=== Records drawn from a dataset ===
□ □ □ □ □ □ □
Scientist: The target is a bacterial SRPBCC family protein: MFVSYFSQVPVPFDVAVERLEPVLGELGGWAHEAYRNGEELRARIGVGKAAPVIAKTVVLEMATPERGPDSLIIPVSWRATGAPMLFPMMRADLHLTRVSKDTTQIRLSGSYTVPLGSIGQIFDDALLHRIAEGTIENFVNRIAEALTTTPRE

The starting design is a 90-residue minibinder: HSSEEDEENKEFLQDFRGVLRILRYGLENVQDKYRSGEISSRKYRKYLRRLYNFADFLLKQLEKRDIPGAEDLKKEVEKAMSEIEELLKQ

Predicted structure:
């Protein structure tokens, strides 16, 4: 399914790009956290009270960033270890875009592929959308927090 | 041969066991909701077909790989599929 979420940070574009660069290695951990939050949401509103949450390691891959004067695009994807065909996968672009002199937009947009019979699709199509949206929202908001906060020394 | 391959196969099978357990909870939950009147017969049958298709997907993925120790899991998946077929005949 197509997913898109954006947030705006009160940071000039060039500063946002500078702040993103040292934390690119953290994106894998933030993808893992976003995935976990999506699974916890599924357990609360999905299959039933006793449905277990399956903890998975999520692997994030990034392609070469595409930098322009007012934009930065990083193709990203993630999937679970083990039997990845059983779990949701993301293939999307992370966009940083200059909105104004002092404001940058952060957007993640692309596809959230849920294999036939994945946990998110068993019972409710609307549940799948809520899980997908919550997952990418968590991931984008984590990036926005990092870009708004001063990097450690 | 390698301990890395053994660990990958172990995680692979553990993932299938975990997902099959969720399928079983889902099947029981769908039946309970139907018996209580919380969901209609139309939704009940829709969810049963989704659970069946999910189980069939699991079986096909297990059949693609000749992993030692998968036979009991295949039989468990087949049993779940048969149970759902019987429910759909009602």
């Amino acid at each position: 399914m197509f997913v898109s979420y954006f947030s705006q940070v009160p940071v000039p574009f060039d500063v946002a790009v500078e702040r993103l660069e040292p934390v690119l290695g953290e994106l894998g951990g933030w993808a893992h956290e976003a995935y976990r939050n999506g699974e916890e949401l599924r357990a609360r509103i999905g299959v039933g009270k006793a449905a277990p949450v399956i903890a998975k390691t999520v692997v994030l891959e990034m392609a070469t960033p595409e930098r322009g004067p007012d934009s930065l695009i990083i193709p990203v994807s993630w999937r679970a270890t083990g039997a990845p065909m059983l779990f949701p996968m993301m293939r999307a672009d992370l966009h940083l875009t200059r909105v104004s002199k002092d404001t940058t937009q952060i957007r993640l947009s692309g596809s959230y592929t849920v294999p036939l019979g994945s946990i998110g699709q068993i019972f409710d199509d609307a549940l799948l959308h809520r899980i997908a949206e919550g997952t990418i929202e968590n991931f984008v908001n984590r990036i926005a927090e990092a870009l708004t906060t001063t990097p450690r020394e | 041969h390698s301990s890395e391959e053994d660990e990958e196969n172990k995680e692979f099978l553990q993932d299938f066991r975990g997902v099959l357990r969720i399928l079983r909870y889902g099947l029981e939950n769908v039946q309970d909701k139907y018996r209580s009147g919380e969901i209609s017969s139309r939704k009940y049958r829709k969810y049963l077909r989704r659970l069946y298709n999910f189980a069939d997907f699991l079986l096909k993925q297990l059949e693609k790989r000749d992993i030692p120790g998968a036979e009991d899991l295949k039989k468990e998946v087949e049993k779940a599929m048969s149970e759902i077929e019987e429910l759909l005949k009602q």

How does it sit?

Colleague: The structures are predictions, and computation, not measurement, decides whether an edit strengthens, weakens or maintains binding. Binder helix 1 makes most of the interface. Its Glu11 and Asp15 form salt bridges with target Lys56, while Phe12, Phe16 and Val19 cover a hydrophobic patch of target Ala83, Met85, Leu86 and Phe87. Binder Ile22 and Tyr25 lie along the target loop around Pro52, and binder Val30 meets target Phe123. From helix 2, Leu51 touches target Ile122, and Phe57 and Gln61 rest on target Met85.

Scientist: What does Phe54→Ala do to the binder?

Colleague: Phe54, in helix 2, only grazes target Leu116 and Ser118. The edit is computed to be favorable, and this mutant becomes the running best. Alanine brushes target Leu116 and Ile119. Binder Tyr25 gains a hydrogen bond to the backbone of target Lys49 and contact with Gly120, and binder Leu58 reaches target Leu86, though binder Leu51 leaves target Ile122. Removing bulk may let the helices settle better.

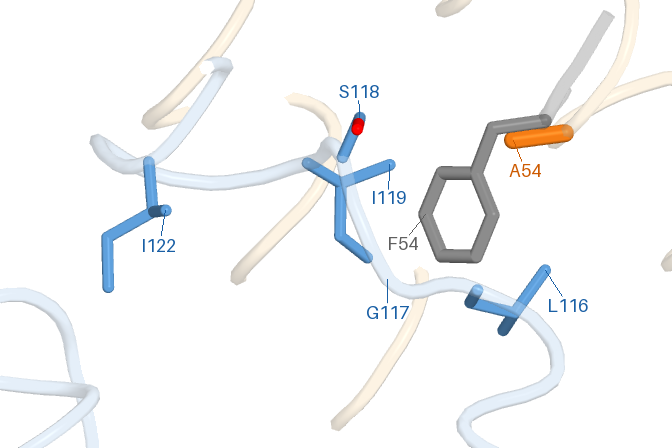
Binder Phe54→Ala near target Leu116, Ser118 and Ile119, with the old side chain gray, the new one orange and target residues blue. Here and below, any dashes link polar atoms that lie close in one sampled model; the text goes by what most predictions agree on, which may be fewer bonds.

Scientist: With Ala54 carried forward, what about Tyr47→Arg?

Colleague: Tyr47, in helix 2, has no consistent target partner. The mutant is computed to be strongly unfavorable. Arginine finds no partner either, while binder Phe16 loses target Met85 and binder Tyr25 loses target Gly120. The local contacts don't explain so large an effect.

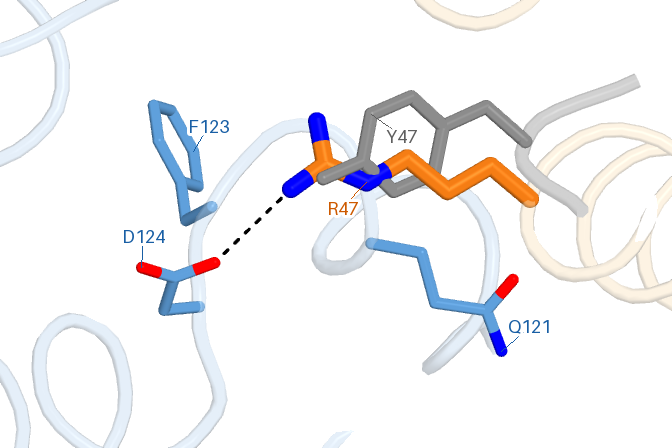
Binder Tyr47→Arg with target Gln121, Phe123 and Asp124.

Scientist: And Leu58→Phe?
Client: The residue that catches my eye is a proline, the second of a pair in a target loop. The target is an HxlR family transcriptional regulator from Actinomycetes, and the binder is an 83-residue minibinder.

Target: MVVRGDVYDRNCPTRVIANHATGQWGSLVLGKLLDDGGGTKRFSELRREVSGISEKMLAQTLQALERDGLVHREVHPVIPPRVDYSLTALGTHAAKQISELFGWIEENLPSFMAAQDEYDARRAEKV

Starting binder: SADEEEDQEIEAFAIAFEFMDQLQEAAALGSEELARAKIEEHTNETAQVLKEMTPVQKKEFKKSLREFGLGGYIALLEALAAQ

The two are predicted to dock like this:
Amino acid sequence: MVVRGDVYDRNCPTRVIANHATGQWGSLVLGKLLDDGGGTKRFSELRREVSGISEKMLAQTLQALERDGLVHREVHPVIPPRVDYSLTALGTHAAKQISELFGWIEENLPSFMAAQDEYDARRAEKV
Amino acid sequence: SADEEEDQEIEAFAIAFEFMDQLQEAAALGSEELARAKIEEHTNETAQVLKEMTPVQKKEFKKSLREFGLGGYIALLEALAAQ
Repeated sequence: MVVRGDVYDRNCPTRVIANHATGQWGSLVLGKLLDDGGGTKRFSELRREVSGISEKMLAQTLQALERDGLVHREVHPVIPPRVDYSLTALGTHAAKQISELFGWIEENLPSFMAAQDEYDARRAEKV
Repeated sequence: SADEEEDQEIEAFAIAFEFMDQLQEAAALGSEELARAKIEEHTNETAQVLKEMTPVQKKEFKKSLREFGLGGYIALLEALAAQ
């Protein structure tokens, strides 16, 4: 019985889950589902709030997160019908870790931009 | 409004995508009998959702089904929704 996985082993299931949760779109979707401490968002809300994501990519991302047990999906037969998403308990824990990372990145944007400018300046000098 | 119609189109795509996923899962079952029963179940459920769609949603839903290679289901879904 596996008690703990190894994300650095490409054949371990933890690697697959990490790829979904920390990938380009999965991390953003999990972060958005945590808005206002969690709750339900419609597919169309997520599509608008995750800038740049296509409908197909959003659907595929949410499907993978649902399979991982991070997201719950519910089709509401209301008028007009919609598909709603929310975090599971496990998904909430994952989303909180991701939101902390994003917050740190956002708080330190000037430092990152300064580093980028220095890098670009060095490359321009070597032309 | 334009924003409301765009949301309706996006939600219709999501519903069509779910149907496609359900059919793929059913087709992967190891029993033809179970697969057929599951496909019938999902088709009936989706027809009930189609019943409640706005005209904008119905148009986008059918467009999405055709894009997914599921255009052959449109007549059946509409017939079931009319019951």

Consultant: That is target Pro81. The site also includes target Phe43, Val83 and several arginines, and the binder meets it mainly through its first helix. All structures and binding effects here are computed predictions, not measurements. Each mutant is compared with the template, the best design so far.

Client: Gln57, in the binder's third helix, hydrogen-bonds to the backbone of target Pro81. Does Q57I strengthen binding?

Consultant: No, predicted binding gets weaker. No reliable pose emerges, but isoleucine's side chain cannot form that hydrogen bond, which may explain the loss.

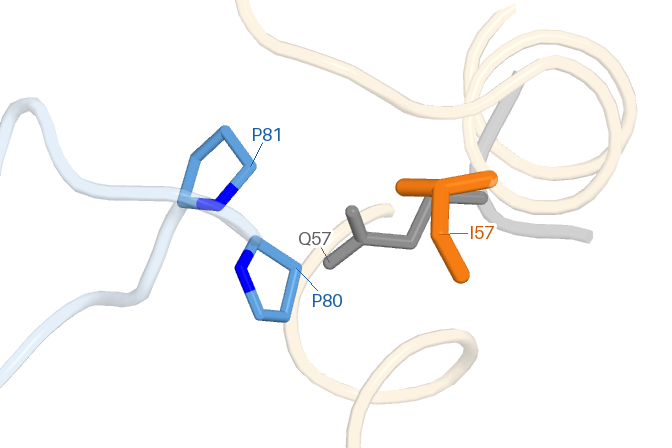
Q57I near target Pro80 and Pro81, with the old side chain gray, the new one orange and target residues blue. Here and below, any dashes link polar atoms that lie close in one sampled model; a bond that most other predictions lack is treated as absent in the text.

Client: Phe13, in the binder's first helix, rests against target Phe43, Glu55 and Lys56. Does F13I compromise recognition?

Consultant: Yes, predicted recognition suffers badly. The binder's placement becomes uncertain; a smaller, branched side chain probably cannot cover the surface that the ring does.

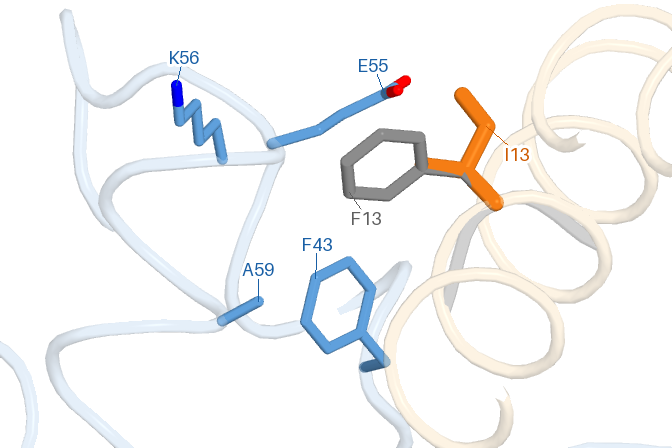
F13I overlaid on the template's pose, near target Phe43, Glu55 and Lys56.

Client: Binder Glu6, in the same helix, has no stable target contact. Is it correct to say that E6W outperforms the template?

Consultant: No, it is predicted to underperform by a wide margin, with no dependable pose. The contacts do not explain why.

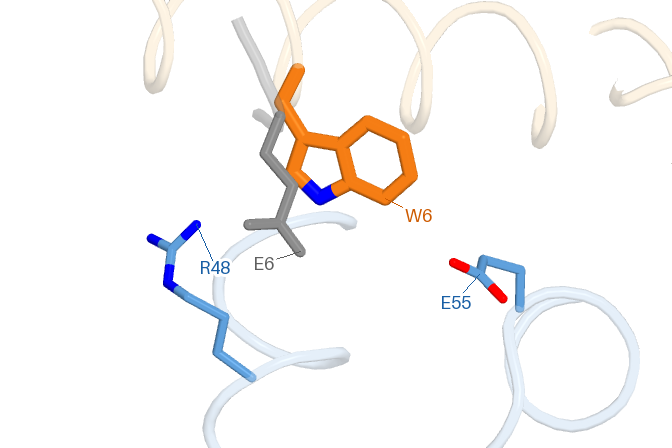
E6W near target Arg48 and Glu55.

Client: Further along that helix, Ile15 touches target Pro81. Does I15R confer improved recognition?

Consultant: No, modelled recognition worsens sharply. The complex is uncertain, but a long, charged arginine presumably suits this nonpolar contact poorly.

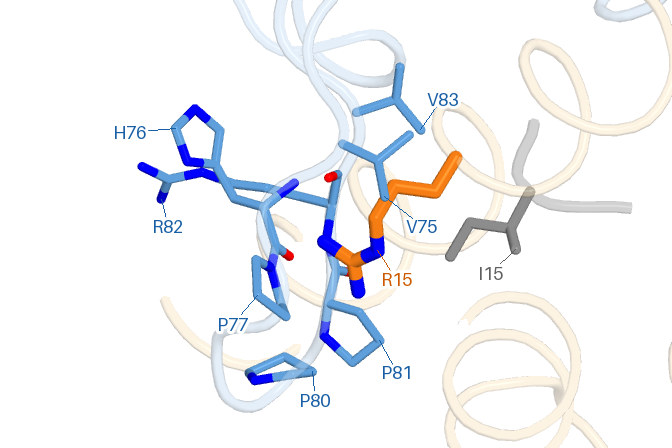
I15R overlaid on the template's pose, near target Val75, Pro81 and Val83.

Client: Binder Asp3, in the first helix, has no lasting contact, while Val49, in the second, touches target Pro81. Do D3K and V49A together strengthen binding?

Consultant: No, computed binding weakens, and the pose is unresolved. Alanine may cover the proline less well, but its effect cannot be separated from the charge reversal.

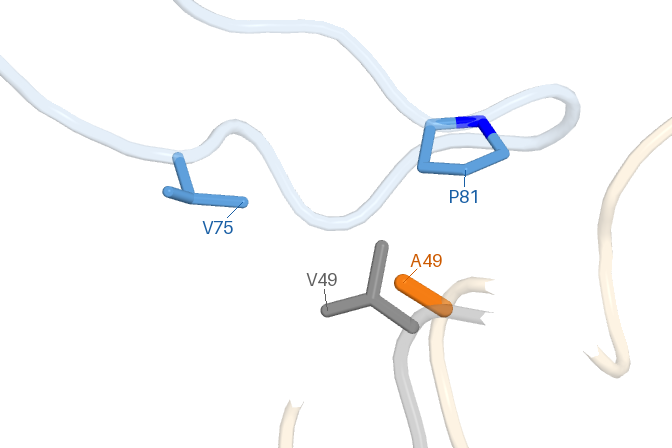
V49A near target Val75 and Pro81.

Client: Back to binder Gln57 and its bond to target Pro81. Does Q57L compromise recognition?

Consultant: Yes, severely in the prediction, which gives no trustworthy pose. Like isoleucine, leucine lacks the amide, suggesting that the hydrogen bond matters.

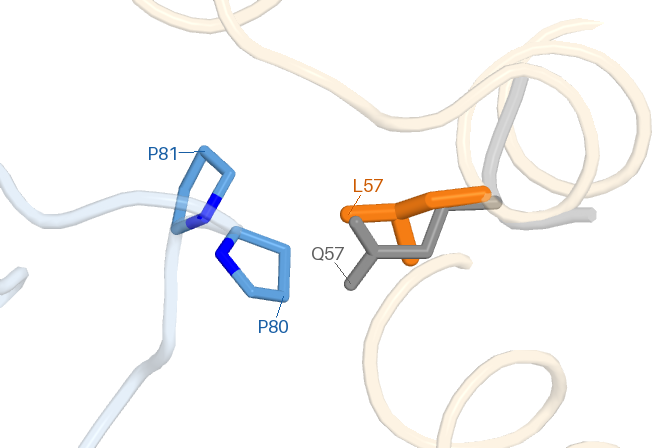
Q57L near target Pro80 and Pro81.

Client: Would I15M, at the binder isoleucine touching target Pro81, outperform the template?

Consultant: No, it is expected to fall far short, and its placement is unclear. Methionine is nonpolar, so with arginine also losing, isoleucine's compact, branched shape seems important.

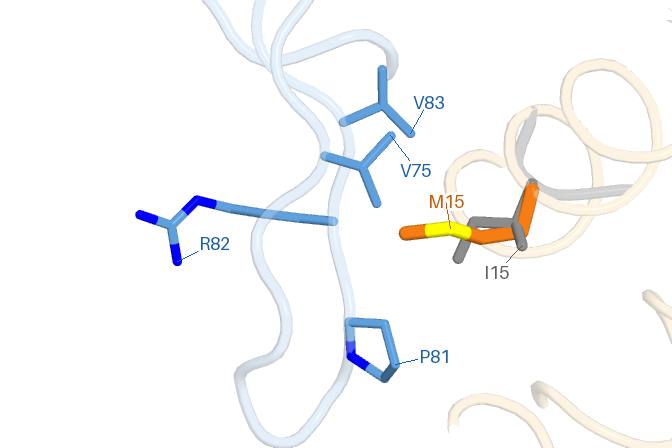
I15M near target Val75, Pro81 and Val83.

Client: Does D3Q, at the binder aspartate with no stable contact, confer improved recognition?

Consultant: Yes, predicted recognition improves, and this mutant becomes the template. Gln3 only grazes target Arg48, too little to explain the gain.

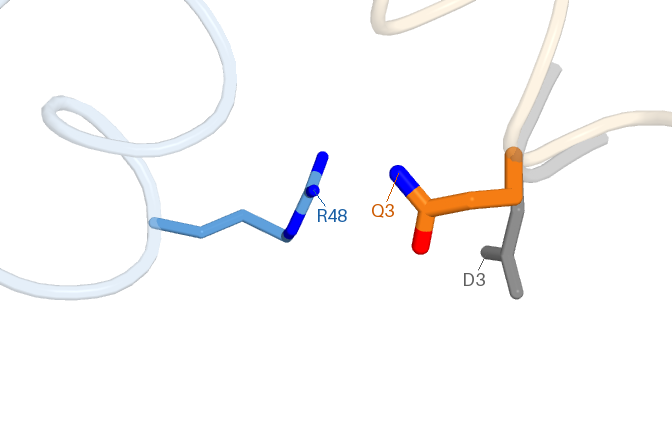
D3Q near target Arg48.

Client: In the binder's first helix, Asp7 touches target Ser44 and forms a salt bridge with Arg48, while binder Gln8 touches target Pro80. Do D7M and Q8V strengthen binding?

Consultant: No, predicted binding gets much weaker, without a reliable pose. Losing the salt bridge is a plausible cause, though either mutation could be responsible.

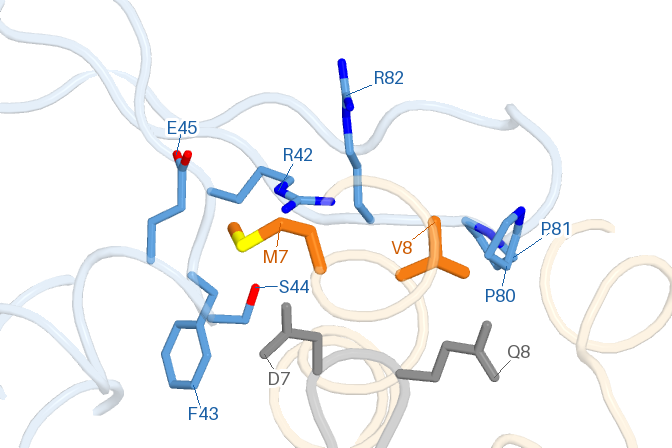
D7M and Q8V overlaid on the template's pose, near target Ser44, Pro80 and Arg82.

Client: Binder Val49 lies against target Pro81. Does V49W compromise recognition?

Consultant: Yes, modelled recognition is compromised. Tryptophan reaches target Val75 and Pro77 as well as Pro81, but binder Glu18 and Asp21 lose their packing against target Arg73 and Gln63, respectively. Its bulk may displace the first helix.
□ □ □ □ □ □ □
=== WHAT IS BEING ASKED ===
State the number of lines in the records that include the word "Alanine", and add nothing to it.

=== FINISHED EXERCISE ===
2